The result of the Reformation’s rejection of the magisterium was essentially the same as the result of the South’s rejection of judicial review: armed force was the only alternative. Hence all the consequences – Thirty Years War, English civil war, etc., etc. – I alluded to above. The point is not to defend specifically Roman Catholic teaching authority, only to say that some kind of authority – Catholic, Presbyterian, Anabaptist … whatever – was necessary to peacefully settle theological disputes. The lack of that Authority, the absence of a doctrinal supreme court, the lack of any supreme Arbiter to Whom all disputants would defer, resulted in 200 years of violence and bloodshed in Europe: a 200-year civil war within Christendom. And 200 years is most probably wildly optimistic.

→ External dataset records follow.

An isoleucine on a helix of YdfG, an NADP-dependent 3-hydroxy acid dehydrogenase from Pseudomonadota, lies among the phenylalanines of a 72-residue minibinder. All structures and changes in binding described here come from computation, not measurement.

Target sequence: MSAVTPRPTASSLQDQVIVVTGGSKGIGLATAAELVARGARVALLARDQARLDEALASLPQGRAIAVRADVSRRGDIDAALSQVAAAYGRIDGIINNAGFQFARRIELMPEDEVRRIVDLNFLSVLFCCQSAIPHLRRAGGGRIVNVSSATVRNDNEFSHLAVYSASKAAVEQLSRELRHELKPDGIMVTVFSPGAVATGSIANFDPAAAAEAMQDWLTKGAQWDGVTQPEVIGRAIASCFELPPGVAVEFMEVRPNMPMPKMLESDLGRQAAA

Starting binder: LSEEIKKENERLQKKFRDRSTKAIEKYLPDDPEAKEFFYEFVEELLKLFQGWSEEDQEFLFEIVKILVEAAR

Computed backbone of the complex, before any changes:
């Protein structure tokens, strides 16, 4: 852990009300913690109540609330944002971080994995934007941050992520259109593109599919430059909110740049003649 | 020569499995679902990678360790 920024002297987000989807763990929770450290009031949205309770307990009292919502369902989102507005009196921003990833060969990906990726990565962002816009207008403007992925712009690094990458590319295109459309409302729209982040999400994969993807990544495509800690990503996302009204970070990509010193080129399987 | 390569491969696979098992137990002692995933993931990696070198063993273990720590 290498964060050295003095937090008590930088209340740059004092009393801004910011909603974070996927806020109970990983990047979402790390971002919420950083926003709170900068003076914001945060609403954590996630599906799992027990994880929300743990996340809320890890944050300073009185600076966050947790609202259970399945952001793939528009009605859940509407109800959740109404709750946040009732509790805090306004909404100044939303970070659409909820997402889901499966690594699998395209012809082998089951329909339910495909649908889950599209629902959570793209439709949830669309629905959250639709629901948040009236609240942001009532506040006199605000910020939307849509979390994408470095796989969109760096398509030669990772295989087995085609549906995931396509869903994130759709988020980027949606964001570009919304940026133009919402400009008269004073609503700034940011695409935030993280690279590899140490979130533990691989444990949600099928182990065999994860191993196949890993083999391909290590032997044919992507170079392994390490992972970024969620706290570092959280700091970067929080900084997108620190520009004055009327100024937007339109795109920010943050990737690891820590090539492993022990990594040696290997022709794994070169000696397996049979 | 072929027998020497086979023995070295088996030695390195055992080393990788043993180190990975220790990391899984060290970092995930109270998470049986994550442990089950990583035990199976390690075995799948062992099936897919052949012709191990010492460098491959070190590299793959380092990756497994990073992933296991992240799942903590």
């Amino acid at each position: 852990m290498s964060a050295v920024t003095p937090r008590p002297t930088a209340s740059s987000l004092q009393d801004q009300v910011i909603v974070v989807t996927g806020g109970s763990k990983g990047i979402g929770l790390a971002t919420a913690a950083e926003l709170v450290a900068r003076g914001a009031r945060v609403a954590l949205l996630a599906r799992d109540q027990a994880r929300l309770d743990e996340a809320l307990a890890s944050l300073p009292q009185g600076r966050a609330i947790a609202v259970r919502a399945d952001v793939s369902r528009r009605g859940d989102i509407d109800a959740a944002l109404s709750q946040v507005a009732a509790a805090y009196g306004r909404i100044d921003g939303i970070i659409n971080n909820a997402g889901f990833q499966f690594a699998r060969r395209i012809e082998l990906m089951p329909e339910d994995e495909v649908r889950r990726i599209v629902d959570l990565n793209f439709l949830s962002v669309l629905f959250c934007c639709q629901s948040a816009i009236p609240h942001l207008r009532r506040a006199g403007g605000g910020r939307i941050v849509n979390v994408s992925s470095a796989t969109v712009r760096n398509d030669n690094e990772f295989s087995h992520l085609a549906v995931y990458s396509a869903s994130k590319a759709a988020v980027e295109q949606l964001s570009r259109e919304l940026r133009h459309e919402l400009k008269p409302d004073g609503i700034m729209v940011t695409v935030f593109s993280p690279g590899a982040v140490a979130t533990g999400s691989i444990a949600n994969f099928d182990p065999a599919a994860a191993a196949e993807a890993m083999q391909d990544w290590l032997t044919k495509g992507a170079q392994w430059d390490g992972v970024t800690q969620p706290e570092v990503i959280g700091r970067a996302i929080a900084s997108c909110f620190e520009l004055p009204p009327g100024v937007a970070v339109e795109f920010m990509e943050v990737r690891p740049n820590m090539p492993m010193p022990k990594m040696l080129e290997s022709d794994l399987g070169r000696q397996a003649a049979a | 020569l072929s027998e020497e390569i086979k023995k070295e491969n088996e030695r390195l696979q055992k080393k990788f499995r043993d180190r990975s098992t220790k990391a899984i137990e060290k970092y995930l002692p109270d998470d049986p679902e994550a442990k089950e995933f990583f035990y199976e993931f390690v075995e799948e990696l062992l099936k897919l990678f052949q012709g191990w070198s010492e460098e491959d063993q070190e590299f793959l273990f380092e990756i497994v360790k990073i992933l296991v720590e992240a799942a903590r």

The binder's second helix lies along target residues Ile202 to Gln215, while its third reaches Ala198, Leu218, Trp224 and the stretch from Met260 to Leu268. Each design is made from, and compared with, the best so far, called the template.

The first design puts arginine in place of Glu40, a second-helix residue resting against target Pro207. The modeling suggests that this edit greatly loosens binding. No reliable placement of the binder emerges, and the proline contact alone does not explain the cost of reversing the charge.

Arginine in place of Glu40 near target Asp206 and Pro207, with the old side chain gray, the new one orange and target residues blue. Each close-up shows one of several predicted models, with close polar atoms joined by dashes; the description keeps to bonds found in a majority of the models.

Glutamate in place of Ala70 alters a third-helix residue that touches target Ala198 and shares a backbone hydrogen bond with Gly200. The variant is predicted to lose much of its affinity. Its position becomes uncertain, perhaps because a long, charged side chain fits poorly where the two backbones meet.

Nor is the Rodney King rule for reconciliation -- "Can't we all just get alone?" -- of any avail. The answer would be "Not only 'No', but 'Hell no'." Given the psychology of the 16th and 17th centuries, being honestly mistaken was not an option. Jesus Himself said that weeds would be sown in the great Wheatfield, and that, in the Eschaton, the weeds would be cast into the fire. Hence what is quite arguably the foundational contradiction of the Protestant Reformation: to (1) virtually guarantee the proliferation of systems of religious doctrine via the twin principles of sola fidei and sola scriptura, while simultaneously (2) ensuring, via the repudiation of the Magisterium, that there would be no way to ascertain whose system of doctrine -- of which there could only be one -- was right and whose was wrong. If you understand only one thing about the Protestant Reformation, perhaps the most important single thing to understand is simply this: in the 16th and 17th centuries, to Protestants and Catholics, religious doctrine actually mattered. What religious doctrines you believed mattered at least as much as whether you swallow aspirin or arsenic, i.e., a matter of life and death. The value we place on "diversity" is a product of the European, especially English, Enlightenment of the 18th century. What we call "healthy diversity" the Reformation called "heresy".
That is why I insist that the Reformation is worth celebrating, if at all, only in the most cautious, nuanced, and highly qualified way. And that conclusion remains, regardless of anyone’s judgment about who was “right” and who was “wrong” doctrinally. To quote my grand-father again, “I ain’t got no dawg in ‘at ‘ere fight”. Or, to quote the mortally wounded Mercutio in Romeo and Juliet, A plague on both your houses.